> _The data_
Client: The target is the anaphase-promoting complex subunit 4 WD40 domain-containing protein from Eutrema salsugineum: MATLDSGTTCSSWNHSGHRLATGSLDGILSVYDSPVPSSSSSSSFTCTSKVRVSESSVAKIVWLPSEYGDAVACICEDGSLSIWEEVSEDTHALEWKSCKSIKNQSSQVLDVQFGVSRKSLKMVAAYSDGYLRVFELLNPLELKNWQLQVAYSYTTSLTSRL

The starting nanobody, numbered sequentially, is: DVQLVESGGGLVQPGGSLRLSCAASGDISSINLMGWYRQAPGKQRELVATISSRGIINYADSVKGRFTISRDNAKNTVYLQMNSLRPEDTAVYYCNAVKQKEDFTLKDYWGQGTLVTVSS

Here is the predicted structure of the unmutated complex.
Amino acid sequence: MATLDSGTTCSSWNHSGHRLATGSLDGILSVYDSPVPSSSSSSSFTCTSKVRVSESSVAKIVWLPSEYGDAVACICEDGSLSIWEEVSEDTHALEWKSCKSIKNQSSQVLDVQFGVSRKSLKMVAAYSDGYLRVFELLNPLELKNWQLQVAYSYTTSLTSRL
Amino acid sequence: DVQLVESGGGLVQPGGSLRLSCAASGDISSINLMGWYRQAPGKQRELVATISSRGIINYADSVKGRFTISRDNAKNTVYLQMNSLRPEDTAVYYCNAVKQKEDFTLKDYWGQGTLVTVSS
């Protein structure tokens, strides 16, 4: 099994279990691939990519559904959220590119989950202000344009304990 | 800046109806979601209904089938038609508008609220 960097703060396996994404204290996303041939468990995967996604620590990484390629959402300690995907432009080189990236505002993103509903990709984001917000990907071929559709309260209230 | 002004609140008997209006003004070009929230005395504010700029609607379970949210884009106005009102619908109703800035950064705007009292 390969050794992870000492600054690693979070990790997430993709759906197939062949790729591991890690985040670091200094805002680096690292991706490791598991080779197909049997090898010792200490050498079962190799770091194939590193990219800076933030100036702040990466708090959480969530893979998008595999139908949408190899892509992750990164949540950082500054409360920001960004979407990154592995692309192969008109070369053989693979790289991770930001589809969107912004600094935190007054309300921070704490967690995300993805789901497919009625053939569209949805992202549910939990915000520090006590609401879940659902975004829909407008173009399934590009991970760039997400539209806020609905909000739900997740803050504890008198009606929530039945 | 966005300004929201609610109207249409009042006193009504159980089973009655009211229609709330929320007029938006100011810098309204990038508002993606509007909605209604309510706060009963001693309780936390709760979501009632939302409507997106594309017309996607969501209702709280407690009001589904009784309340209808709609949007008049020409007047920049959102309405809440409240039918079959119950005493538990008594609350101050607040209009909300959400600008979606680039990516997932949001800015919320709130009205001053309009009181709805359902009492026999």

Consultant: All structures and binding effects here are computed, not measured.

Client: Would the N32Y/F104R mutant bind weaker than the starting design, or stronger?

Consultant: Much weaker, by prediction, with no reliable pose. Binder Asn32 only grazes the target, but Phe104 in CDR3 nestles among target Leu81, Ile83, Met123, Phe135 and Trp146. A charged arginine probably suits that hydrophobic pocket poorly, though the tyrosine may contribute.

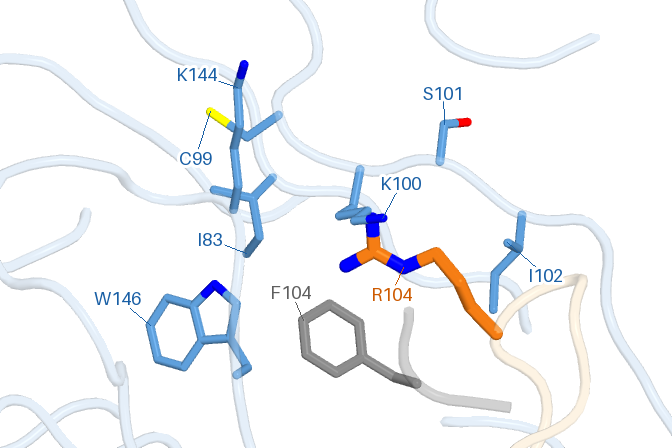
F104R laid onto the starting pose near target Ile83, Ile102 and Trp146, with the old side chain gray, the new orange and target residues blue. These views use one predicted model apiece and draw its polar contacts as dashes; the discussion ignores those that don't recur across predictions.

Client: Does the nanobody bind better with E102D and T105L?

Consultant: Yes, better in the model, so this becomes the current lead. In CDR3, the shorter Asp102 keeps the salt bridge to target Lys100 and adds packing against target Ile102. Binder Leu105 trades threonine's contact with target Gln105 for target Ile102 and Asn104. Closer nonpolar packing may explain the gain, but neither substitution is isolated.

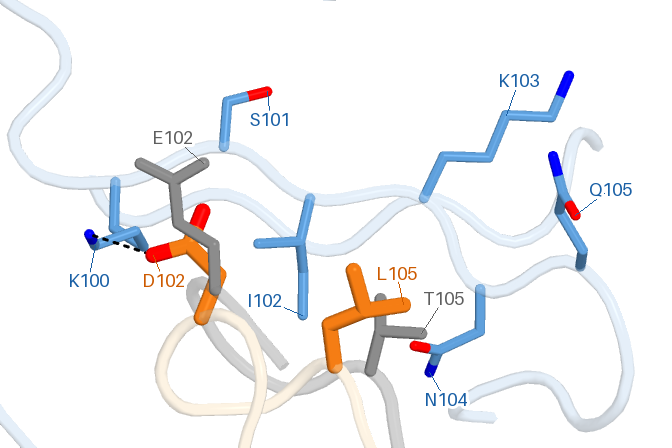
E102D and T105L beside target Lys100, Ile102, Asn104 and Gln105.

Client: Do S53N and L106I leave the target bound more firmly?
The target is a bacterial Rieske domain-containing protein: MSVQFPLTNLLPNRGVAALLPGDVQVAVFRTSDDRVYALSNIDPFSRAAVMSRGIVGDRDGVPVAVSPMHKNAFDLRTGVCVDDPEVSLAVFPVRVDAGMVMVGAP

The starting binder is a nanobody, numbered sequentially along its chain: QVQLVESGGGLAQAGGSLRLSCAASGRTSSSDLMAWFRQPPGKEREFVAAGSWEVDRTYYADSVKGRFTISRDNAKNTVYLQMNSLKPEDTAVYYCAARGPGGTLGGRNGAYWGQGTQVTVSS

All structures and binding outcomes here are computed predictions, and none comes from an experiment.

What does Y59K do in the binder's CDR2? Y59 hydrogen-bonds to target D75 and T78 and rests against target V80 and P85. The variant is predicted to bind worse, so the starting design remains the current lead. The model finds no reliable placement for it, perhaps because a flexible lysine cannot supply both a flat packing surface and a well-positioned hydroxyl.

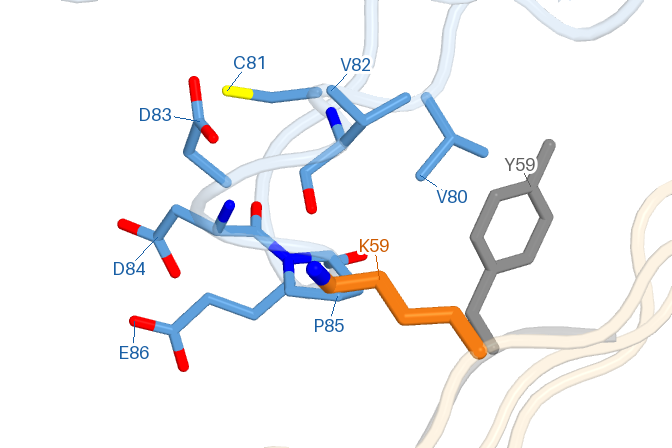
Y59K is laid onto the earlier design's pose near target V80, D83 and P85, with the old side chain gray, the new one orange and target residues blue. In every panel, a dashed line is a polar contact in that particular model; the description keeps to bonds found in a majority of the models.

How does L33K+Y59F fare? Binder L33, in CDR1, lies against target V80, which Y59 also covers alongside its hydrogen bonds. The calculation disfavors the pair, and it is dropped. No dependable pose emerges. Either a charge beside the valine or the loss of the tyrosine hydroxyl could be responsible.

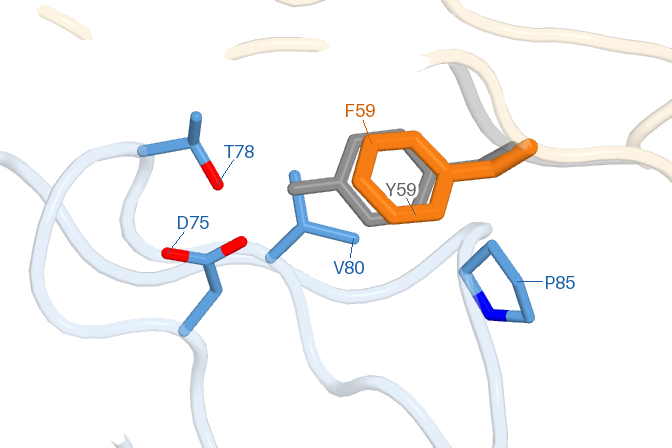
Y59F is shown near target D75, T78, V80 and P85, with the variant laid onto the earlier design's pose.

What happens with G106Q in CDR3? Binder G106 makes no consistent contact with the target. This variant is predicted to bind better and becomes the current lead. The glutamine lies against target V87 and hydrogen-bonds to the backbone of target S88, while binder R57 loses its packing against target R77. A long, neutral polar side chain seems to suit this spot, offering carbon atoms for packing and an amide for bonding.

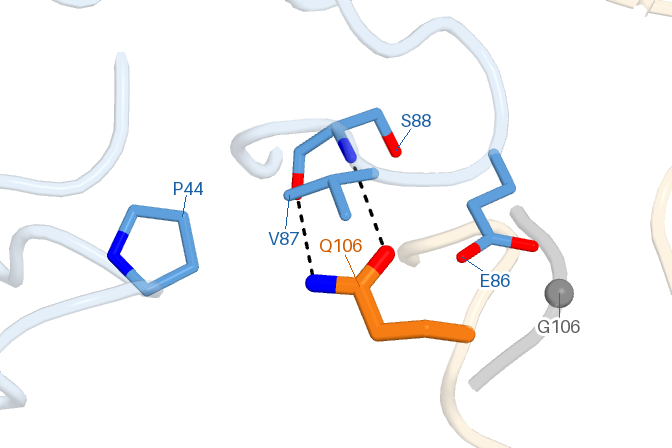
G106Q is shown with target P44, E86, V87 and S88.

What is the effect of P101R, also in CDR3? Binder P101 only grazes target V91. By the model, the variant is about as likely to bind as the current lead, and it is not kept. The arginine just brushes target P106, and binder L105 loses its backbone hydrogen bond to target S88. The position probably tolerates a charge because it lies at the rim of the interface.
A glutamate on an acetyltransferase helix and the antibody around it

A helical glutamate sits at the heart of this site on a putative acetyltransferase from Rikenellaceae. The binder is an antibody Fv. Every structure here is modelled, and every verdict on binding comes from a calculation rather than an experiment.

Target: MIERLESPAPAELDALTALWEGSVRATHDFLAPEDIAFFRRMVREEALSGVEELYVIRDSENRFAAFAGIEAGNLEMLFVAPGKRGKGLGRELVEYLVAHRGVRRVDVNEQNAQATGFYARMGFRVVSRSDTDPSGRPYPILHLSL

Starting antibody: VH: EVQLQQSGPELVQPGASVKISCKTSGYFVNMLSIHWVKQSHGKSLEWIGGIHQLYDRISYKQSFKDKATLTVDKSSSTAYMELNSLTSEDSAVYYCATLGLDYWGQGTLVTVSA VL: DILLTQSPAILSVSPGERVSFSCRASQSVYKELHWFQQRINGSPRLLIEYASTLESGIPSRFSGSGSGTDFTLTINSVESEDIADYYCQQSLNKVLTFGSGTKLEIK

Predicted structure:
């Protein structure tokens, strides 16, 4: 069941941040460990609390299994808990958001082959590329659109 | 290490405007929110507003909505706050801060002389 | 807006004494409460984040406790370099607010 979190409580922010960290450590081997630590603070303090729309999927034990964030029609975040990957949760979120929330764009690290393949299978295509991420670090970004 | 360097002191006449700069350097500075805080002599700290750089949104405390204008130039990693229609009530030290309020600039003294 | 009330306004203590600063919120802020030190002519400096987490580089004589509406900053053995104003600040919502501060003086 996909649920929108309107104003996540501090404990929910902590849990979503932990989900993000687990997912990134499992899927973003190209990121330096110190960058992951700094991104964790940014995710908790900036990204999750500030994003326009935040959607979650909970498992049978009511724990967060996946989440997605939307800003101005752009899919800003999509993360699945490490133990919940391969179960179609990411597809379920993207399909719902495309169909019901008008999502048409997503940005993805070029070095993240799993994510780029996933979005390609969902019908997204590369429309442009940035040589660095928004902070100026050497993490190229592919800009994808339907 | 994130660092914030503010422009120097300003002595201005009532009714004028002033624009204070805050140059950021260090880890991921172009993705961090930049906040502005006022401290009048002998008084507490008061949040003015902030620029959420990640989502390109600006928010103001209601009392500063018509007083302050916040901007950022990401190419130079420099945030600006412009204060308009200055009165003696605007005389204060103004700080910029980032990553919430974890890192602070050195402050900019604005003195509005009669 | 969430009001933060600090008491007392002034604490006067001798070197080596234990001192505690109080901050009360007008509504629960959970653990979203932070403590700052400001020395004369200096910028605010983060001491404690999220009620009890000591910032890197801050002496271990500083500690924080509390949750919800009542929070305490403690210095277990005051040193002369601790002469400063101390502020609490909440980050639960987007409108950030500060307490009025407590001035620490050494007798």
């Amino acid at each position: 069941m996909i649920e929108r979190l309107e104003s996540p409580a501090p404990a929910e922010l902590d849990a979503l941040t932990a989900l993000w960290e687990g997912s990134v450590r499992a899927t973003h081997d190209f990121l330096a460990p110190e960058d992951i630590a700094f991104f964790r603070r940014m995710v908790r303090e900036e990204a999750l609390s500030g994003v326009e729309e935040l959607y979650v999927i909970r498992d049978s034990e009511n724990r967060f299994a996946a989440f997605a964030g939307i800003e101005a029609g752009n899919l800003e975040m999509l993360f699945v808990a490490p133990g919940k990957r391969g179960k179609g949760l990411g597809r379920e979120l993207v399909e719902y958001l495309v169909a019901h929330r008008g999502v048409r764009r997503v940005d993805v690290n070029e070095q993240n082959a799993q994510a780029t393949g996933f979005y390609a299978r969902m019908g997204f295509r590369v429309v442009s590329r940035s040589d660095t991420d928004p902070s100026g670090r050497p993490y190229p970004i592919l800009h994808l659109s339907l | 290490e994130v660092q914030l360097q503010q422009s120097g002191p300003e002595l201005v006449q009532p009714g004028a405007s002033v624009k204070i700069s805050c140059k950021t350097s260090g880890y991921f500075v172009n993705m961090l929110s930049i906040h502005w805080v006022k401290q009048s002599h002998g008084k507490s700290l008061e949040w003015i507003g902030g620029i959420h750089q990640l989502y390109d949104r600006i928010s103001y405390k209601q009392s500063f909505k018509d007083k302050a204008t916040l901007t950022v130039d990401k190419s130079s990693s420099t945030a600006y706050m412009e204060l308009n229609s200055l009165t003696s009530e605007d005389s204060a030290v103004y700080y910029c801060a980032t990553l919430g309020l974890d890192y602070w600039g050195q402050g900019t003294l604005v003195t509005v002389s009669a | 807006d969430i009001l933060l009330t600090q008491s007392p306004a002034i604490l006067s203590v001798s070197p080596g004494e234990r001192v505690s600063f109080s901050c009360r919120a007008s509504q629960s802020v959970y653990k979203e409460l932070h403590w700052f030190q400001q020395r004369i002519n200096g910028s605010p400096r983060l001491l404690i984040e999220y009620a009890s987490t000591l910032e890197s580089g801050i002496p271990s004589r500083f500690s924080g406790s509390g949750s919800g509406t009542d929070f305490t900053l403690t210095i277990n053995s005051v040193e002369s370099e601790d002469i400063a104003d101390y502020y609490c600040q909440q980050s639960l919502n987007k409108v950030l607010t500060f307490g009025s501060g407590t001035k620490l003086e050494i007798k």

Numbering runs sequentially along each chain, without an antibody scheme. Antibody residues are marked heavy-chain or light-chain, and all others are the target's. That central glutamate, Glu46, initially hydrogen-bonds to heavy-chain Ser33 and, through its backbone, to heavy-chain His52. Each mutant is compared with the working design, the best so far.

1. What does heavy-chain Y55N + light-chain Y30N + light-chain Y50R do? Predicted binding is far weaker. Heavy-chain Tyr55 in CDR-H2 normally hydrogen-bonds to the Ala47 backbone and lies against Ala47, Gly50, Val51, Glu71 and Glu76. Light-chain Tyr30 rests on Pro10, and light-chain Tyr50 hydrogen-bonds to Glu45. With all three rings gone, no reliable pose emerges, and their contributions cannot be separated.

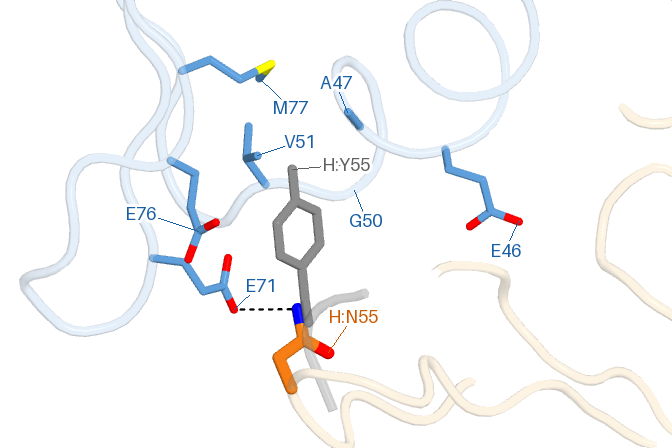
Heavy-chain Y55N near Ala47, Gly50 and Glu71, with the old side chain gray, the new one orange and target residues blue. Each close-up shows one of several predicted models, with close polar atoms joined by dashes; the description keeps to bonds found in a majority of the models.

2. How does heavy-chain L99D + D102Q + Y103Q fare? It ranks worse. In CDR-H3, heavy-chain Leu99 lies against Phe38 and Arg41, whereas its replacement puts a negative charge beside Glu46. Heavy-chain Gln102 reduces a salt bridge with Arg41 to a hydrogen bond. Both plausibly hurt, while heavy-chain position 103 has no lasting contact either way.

> _Work instructions_
Write out, from the lines above, only those from the line with "Client: Do S53N" to the line with "All structures and binding outcomes", exactly as given, including the first and the last.

> _Your response_
Client: Do S53N and L106I leave the target bound more firmly?
The target is a bacterial Rieske domain-containing protein: MSVQFPLTNLLPNRGVAALLPGDVQVAVFRTSDDRVYALSNIDPFSRAAVMSRGIVGDRDGVPVAVSPMHKNAFDLRTGVCVDDPEVSLAVFPVRVDAGMVMVGAP

The starting binder is a nanobody, numbered sequentially along its chain: QVQLVESGGGLAQAGGSLRLSCAASGRTSSSDLMAWFRQPPGKEREFVAAGSWEVDRTYYADSVKGRFTISRDNAKNTVYLQMNSLKPEDTAVYYCAARGPGGTLGGRNGAYWGQGTQVTVSS

All structures and binding outcomes here are computed predictions, and none comes from an experiment.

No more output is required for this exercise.